For didn’t you yourself say
that life was good
and there was much
to be grateful for?
So I never understood
your vehemently voiced
longing, every yet again
for Haridwar.
Haridwar.
As I grew up
it became our private joke:
You said you’d leave for Haridwar
after I left home for hostel.
You said you’d live in Haridwar
after I got a job.
And surely when I got married
in Haridwar you would dwell.
But you never went.
Haridwar
was the first real confession
my mother-in-law made to me
when I stepped into her home,
one woman to another.
She said, soon, she would go
to Haridwar.
It seemed then like déjà vu,
a joke gone sour.
After her daughters
were settled, perhaps.
After the grandchildren
had grown, perhaps.
After this year,
maybe after the next
she would certainly head
for Haridwar.
But she never went.
-Manjul Bajaj
(Read the entire poem through the link: http://creative.sulekha.com/haridwar_79254_blog)

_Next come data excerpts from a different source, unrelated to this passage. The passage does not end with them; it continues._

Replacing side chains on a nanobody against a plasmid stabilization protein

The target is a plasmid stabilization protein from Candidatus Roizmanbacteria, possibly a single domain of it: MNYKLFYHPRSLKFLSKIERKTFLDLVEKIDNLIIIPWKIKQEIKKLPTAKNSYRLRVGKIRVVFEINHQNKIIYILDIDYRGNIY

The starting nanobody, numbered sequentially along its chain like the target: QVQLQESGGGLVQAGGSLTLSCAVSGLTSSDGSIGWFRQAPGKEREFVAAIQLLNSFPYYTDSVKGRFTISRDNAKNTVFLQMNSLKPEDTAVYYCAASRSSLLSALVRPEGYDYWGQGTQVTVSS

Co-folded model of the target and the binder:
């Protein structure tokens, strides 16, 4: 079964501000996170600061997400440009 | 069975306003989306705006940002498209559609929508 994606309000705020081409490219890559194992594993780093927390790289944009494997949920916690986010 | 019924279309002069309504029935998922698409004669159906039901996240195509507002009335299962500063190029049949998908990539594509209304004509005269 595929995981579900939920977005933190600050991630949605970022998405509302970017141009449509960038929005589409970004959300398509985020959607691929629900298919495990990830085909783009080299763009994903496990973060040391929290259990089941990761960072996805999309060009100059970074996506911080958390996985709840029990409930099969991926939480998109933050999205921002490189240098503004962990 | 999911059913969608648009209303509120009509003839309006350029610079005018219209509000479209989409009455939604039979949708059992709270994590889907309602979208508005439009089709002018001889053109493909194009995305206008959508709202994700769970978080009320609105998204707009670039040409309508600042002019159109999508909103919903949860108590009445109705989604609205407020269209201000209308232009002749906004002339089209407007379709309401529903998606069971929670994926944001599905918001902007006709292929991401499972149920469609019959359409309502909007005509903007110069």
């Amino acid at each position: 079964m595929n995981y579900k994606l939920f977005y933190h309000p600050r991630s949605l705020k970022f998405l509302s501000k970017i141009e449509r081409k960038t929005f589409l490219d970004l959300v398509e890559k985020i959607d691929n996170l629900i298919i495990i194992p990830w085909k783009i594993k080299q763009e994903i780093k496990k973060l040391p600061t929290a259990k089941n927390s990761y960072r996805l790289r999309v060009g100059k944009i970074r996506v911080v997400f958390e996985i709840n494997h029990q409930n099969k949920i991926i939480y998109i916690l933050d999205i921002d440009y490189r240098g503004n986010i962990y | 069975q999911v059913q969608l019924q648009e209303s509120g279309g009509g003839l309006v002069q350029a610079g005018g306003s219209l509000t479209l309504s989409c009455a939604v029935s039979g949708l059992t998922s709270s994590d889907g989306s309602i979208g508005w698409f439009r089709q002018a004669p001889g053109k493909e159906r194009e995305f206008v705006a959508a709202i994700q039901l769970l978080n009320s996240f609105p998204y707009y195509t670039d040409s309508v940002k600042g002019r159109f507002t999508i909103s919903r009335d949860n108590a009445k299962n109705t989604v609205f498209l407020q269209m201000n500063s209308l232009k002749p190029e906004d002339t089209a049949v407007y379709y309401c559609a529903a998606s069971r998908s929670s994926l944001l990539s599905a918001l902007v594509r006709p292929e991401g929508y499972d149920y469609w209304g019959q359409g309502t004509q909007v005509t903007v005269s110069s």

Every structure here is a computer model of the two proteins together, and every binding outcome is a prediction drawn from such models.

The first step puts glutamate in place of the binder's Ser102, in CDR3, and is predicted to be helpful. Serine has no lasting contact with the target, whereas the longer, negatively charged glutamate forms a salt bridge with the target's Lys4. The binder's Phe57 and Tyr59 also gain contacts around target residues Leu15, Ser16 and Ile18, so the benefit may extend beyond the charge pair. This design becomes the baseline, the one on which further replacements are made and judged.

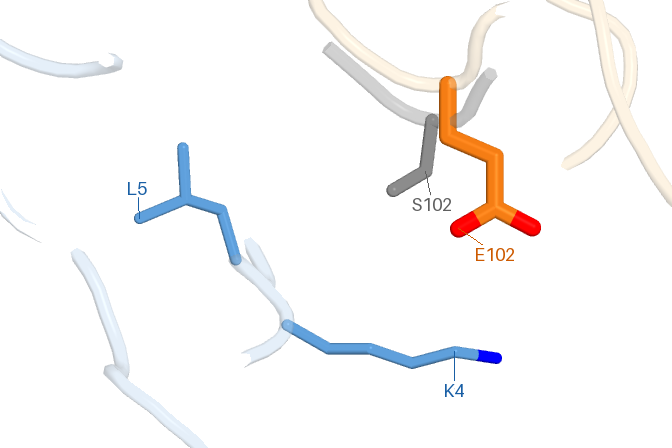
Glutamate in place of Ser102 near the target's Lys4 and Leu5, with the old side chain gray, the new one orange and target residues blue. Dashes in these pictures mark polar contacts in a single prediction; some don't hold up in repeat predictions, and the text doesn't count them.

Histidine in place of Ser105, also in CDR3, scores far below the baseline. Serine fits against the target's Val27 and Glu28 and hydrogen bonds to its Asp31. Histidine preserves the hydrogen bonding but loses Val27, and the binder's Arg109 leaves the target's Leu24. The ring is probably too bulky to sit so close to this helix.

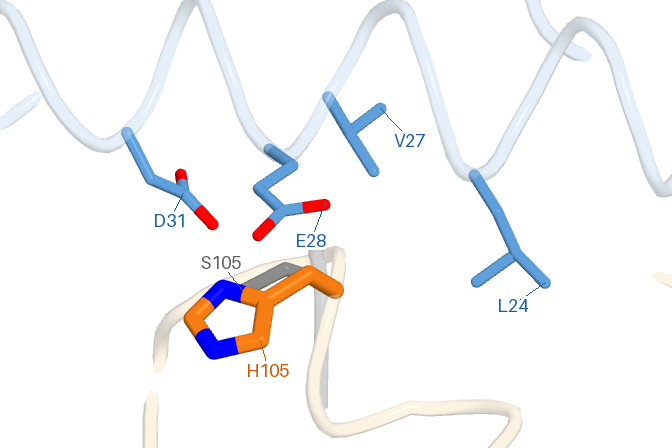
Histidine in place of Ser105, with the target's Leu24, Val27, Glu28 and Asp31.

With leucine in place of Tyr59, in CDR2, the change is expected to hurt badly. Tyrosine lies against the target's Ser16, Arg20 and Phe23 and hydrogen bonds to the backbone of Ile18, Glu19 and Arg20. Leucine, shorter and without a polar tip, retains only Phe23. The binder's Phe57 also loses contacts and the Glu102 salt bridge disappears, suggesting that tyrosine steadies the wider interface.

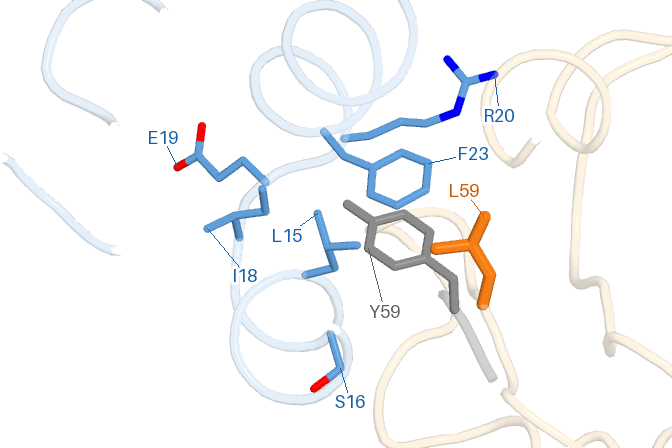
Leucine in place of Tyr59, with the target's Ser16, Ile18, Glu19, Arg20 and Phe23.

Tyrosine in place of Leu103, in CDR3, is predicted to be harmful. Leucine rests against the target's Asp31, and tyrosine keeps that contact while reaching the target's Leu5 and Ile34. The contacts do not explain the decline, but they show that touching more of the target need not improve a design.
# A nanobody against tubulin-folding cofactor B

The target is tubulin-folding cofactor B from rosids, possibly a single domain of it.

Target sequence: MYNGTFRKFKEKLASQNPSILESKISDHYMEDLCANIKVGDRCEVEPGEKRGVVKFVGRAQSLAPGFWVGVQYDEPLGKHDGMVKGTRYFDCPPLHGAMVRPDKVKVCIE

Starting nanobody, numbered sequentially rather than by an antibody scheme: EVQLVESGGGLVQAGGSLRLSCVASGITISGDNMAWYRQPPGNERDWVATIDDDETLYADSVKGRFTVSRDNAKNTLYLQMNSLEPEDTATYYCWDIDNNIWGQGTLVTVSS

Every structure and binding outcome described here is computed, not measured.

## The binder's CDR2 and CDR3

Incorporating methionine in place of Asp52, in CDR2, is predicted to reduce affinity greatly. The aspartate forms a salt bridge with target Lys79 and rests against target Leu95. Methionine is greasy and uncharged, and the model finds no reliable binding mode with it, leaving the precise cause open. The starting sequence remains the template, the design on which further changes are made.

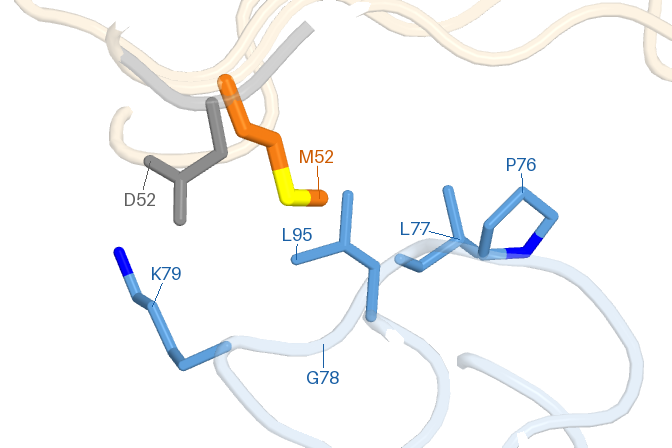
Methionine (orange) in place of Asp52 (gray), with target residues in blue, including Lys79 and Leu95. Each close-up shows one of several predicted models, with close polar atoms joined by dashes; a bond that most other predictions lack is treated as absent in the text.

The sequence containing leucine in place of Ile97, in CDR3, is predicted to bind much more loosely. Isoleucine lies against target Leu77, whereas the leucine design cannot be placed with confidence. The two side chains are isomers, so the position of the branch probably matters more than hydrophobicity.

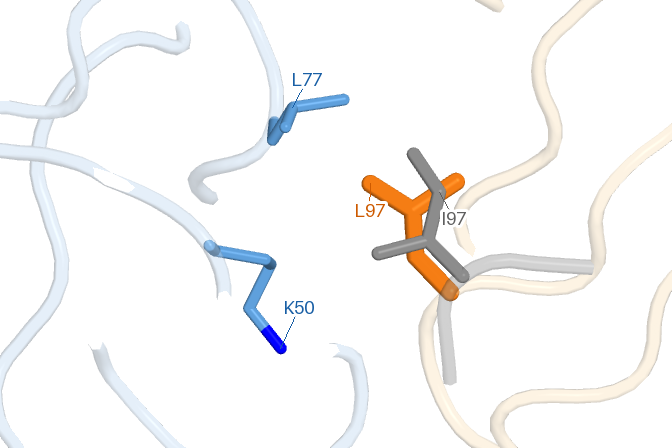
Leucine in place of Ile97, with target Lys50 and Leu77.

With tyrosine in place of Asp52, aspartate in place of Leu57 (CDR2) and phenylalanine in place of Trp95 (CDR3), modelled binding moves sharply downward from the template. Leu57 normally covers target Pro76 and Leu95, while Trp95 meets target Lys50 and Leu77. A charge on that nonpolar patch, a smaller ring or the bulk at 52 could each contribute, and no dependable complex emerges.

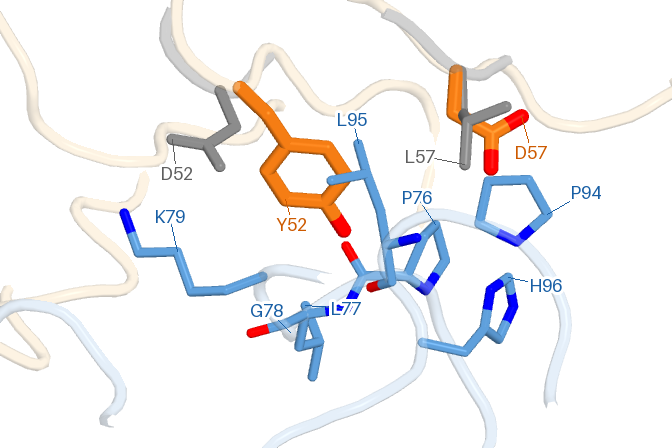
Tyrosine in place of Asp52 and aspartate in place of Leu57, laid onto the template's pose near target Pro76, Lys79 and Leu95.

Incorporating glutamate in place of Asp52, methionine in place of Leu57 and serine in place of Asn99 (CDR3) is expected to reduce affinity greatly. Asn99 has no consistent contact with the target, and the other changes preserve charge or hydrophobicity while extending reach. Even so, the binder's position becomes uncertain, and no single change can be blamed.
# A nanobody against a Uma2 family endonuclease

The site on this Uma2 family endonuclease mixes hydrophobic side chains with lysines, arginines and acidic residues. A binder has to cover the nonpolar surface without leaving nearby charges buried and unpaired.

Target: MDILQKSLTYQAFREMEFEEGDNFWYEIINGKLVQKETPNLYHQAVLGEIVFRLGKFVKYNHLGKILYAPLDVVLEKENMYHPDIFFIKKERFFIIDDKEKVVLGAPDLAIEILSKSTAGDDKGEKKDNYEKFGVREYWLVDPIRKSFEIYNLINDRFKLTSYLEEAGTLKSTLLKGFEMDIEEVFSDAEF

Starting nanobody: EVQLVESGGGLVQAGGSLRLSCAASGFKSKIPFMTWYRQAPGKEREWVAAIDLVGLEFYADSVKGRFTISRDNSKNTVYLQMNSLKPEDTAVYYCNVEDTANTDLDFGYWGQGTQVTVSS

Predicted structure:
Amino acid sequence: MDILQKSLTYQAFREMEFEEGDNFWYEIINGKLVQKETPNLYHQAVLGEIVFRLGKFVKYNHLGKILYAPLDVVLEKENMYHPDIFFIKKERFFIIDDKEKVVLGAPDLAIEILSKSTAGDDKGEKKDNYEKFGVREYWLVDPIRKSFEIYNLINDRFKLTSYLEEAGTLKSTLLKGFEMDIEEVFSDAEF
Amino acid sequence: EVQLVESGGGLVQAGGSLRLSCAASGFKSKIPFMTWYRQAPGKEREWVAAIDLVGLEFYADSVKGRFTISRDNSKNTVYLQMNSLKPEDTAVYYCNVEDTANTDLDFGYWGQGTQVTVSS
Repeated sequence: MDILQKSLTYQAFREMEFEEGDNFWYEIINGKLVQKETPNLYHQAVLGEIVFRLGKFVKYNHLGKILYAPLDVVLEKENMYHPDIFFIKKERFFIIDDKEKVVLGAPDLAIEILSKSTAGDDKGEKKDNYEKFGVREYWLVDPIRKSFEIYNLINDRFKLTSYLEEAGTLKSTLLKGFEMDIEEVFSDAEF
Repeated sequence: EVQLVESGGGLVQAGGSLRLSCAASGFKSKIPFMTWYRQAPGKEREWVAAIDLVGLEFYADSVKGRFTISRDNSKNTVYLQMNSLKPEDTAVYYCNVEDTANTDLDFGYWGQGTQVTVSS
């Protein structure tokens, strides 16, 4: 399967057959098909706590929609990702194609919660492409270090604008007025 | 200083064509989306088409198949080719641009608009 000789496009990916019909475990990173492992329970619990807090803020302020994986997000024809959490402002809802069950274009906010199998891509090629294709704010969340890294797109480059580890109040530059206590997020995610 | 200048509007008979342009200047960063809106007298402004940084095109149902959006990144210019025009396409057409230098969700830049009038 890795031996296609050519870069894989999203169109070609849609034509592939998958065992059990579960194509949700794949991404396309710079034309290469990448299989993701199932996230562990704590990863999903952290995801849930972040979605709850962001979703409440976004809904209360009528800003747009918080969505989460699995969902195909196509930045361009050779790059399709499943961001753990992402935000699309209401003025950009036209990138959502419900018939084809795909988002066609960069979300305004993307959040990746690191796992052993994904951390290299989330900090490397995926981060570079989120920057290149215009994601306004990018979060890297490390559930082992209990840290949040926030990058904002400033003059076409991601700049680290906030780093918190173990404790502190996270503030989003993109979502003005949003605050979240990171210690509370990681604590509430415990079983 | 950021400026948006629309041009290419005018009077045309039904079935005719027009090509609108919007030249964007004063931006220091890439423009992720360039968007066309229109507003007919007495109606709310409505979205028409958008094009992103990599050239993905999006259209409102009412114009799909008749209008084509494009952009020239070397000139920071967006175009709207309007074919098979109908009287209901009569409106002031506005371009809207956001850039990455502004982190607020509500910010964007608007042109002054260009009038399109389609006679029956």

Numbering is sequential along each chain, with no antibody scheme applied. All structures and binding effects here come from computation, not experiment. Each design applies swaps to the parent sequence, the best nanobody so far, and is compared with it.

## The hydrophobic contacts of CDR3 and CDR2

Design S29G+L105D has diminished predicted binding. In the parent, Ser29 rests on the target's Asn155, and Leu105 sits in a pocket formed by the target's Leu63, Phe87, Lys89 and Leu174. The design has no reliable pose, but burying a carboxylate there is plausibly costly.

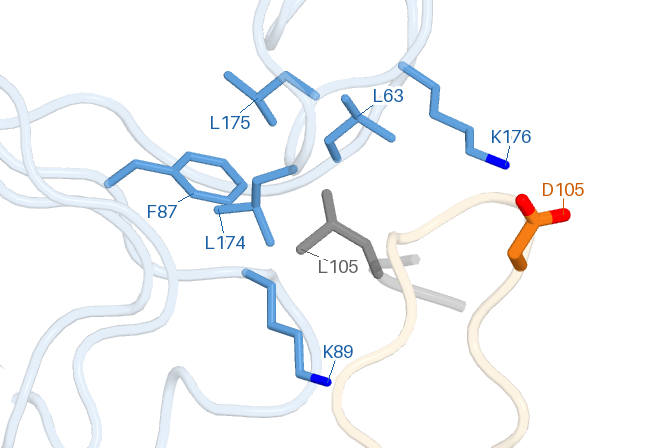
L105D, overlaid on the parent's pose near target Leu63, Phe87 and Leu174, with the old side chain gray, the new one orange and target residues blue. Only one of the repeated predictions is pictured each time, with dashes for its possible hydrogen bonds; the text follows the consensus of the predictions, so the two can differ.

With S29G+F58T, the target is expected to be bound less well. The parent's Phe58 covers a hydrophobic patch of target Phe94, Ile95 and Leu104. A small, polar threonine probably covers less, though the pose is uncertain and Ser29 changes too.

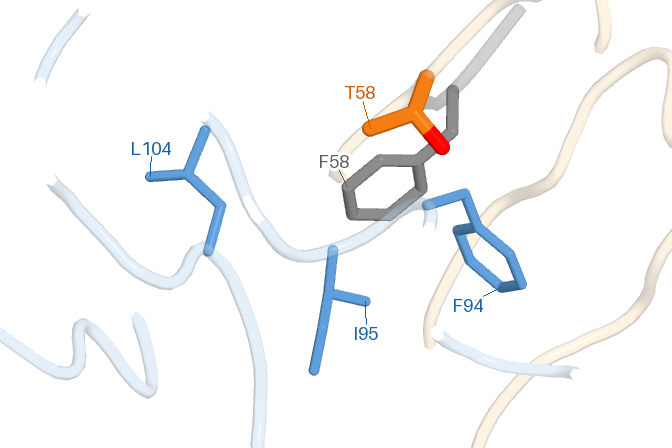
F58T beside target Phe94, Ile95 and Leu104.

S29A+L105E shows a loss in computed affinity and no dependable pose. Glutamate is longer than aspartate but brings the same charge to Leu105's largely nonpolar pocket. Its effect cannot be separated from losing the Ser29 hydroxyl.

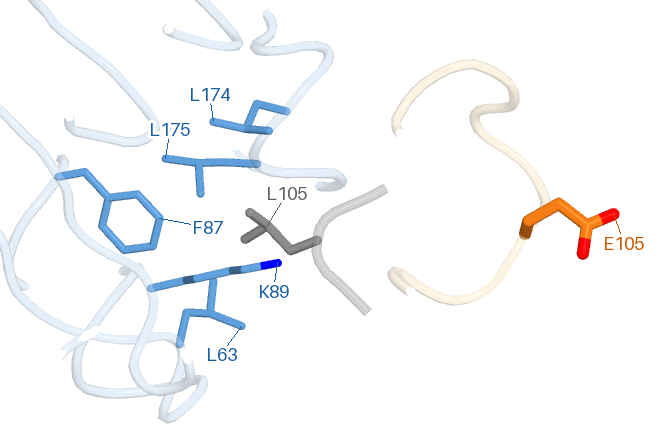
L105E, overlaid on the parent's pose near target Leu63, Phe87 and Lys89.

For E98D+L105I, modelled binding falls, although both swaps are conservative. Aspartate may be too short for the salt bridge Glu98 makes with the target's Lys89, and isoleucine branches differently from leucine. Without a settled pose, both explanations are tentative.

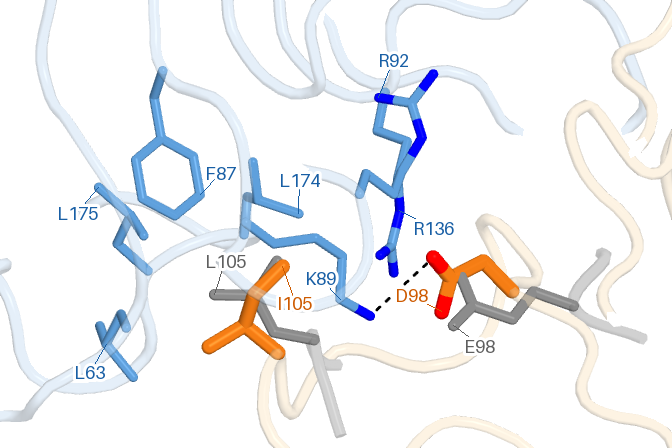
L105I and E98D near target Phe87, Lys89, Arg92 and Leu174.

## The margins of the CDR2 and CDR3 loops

More often than not, the Ganga can be found in her tranquil state of mind, but when the tempers begin to run high, she’ll flood and slay everything in her path. The 2013 floods in the very home of the goddess left indelible scratches which are visible till date on the mountain’s rocky crown. Like the myth I gave a verbatim of earlier, they say that death in the arms of Ganga Ma will take you to heaven. On the ironic, perhaps brighter side of things, the tumultuous river waves sent 5200 people there that cataclysmic day.
The poignant, iconic verse, ‘Beh Gaye‘ written by Amitabh Bachchan (God of Bollywood himself. If you couldn’t tell, I’m a Big B Jabra fan) and Prasoon Joshi in the aftermath of the flash flood became closely associated with the disaster. Given here is the English translation of this heart rending composition.
That house was swept away,
The pictures kept in the house were swept too,
The faces, smiling in the pictures, were swept away,
families flowed away, hundreds, thousands..
That prayer was swept away,
the heads bowed down in reverence were swept away,
It was heard, that when a mother’s child flowed,
she jumped into the river, seeing her..
lullabies were swept,
squeals of childrens were swept..
fathers were swept away, hundreds, thousands..
Millions of India’s tears flowed away
The tears are in millions,
but we are in millions too..
Come, let’s care for them..
Be a friend, a child to someone..
Be a mother, a father,
Be famile to someone..
Let’s rise a sun, rise a hope..
Come, let’s make a morning for someone..
(Follow the link to read the original Hindi version of ‘Beh Gaye’: http://www.bollymeaning.com/2013/08/beh-gaye-poem-for-uttarakhand-relief.html
Follow this link to watch the video of ‘Beh Gaye’: https://www.youtube.com/watch?v=d7GFace_5Gk)
Despite all the fireballs Hades threw, Uttarakhand emerged blooming and bright as ever. Aphrodite still hails her mountains; Devi Ma presides there, unruffled; pilgrims troupe to the temple over roads that had once been engulfed for breakfast by the river waters. The stitches in the patchwork of the land of mountains may have loosened but the tailor, time, strengthened them. The mortal man is craven in the head of nature. After all, “What are men to rocks and mountains?”; and in the case of Dev Bhoomi, the Gods!